By now, most businesses understand that future success will be largely dependent on their ability to use big data. Much of the focus surrounding big data tends to drift in the direction of analysis. After all, it’s through analysis that companies and other organizations can discover hidden insights, leading to changes that can help them be more successful down the road. However, one part that tends to be overlooked but is of equal importance is the collection phase of big data. Perform the collection stage poorly, and it won’t matter how good your analysis is. Analyzing incomplete or inaccurate data will lead to poor results. That’s why businesses should be focused on effectively collecting big data. That does pose a challenge, though, since there are many different strategies for accomplishing this. Here are five ways to collect and drive your data to get more value out of it.
- Social Media Analysis
One data source that is a potential goldmine for valuable information is social media. Billions of people use social networks like Facebook, Twitter, and more, and what they say and do on there provides valuable insights on current and potential customers. With social analytics, you can pay close attention to how people interact with your products and your brand. Through social media posts, you can collect data on customer sentiment, essentially getting an idea of how they feel about your company and ways you can improve. Consider this as an unfiltered look at customer thoughts.

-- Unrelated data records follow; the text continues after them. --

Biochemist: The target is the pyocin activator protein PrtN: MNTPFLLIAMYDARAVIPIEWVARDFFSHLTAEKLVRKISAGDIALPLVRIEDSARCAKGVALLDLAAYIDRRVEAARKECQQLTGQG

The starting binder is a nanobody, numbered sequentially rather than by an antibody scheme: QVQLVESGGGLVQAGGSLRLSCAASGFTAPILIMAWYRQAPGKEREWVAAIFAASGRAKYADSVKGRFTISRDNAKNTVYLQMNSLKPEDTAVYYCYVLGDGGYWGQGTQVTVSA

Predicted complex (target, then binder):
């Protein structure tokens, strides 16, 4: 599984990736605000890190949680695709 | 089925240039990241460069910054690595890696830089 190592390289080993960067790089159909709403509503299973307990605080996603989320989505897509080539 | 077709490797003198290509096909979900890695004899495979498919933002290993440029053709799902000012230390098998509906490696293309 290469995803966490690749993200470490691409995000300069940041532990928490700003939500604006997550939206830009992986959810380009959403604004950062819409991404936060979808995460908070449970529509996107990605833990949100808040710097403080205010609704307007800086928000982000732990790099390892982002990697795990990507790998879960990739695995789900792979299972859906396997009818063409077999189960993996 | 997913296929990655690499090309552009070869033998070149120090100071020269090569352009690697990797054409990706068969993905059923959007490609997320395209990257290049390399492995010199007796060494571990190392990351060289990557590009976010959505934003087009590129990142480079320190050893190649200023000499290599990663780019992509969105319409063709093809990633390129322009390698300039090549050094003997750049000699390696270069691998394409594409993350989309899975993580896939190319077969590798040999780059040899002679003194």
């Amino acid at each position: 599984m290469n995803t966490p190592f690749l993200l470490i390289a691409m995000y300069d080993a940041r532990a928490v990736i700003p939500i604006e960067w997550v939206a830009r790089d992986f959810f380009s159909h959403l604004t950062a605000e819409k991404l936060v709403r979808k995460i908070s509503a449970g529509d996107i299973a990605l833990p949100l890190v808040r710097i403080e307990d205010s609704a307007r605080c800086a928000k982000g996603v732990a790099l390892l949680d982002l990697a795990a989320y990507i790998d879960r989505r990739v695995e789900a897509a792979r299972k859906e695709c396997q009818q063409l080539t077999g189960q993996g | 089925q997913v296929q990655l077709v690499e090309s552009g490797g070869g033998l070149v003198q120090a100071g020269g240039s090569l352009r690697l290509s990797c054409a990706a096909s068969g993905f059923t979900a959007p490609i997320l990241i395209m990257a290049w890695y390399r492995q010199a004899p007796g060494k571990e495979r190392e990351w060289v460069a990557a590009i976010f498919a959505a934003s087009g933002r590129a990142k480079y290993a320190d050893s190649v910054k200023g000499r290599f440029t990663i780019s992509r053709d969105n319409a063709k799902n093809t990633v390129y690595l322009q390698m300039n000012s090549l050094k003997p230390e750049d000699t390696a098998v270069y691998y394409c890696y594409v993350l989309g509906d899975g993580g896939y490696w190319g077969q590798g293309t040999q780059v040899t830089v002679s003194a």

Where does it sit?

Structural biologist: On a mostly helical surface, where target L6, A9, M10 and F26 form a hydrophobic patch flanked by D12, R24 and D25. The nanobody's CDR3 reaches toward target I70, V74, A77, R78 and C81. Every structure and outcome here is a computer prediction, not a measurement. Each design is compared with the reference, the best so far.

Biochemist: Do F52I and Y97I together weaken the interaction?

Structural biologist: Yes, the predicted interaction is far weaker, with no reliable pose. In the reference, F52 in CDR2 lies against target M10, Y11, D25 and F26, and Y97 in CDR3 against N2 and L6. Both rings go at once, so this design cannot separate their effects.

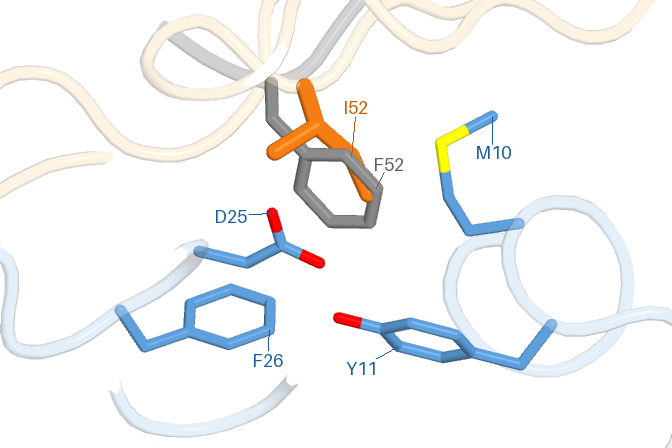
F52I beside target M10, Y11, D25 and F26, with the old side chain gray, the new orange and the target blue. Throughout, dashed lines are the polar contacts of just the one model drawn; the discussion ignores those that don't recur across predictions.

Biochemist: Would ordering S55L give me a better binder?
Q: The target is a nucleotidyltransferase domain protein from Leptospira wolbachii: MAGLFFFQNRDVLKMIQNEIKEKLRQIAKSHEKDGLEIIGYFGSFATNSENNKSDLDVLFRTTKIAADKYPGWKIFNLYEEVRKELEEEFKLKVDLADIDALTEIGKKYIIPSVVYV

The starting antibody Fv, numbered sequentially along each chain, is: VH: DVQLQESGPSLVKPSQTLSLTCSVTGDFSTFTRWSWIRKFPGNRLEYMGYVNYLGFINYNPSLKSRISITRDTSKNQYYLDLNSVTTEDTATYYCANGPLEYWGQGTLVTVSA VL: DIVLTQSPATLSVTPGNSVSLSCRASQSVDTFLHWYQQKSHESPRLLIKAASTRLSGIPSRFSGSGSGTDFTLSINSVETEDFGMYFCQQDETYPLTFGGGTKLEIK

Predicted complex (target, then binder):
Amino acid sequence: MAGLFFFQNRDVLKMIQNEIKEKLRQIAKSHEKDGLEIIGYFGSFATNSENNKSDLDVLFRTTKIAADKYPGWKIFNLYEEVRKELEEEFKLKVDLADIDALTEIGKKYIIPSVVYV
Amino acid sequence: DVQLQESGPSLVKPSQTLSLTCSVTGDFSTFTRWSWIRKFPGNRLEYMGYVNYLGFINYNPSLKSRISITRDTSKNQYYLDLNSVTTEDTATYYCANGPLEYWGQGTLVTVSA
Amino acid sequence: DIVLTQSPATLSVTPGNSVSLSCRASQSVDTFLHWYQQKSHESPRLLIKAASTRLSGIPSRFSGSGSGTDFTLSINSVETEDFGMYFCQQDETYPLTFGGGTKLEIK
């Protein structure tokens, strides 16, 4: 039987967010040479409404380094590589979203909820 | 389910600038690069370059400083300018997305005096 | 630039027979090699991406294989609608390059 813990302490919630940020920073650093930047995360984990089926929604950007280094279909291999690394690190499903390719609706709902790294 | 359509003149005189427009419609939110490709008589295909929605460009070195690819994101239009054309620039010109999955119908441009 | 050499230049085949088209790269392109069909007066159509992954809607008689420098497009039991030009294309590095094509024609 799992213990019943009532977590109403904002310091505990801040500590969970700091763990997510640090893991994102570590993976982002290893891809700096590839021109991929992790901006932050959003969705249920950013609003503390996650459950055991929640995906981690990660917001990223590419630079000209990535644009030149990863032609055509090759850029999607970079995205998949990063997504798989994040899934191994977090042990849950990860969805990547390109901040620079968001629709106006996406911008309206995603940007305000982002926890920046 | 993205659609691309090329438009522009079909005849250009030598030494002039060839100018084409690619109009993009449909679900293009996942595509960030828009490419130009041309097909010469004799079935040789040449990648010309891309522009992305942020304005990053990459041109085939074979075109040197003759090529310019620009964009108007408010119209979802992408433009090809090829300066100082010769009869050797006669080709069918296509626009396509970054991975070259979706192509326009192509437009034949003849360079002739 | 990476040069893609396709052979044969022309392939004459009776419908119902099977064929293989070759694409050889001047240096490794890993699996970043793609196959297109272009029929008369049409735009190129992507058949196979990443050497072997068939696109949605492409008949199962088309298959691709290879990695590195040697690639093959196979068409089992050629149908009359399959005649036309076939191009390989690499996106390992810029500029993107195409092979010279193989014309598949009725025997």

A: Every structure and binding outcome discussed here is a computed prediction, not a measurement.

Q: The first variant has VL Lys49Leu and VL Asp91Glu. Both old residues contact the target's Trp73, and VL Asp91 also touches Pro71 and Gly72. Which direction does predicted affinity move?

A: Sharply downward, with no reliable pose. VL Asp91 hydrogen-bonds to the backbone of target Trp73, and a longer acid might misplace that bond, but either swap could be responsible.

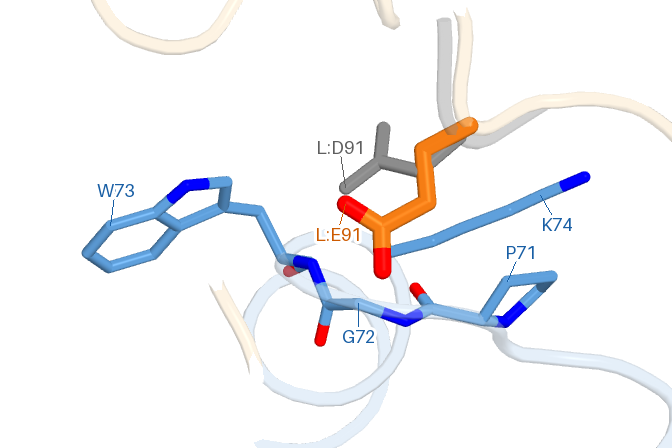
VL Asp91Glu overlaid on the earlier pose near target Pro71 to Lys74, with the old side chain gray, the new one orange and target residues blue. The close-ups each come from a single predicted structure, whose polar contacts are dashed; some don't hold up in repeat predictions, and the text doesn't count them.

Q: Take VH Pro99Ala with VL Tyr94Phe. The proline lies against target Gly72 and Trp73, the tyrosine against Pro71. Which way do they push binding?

Through text analysis, all of this information can be gathered in real time, providing you with a vast amount of data at all hours of the day.
- Clickstream Data
At the same time, you can collect information on customers through the way they interact with your website. With clickstream data, you’ll be able to gather data on where exactly customers click, how long they stay on each individual page, and more. This helps you determine what catches each customer’s eye, giving you added insight on how effective your website and marketing strategies are. Clickstream data, like social analytics, is a constant flow of information, but it’s data that helps you understand your customers and what drives them to make decisions.
- Video Analytics
One area that is only starting to be explored is the data that can be gained from video. Through improved video analytics technologies, companies can now collect data on everything a camera records either in the workplace or in a store. This is an especially useful strategy since most stores already have surveillance cameras in place. Using video analytics software with those cameras is a relatively painless transition. Like with clickstream data, video analytics records everything customers do on a company’s premises -- where they go in a store, what displays capture their attention, the products they interact with, etc. Data from video analytics can be used to plan store layouts, improve traffic flow, make displays more effective, and more.
- Machine Data
Businesses shouldn’t overlook the data they can collect from machines. This is particularly important for manufacturing businesses, where machines with embedded sensors collect data on their operations. With machine data, you can figure out when a piece of equipment needs repairs before it breaks down. This saves on valuable downtime and keeps businesses running without significant delays. Data collection from machines will play an important role in the Internet of Things as that gets up and running. Learning to collect that data now will give you a notable advantage in the years to come.
- Transactional Data
One of the oldest sources of data can still be extremely useful for businesses. As can be assumed, transactional data involves collecting information from regular business transactions like which products are sold, how much money is exchanged, and more. While this data may seem low-tech compared to things like clickstream data and video analytics, it’s still valuable for companies looking for ways to maximize their efficiency. Transactional data gives you a window into the day-to-day dealings of the business, but it also includes data collected from online sales. Using this data gives you a better and clearer picture of what is happening with the organization. With the right analysis, this data can be mined for further insights to spot future trends.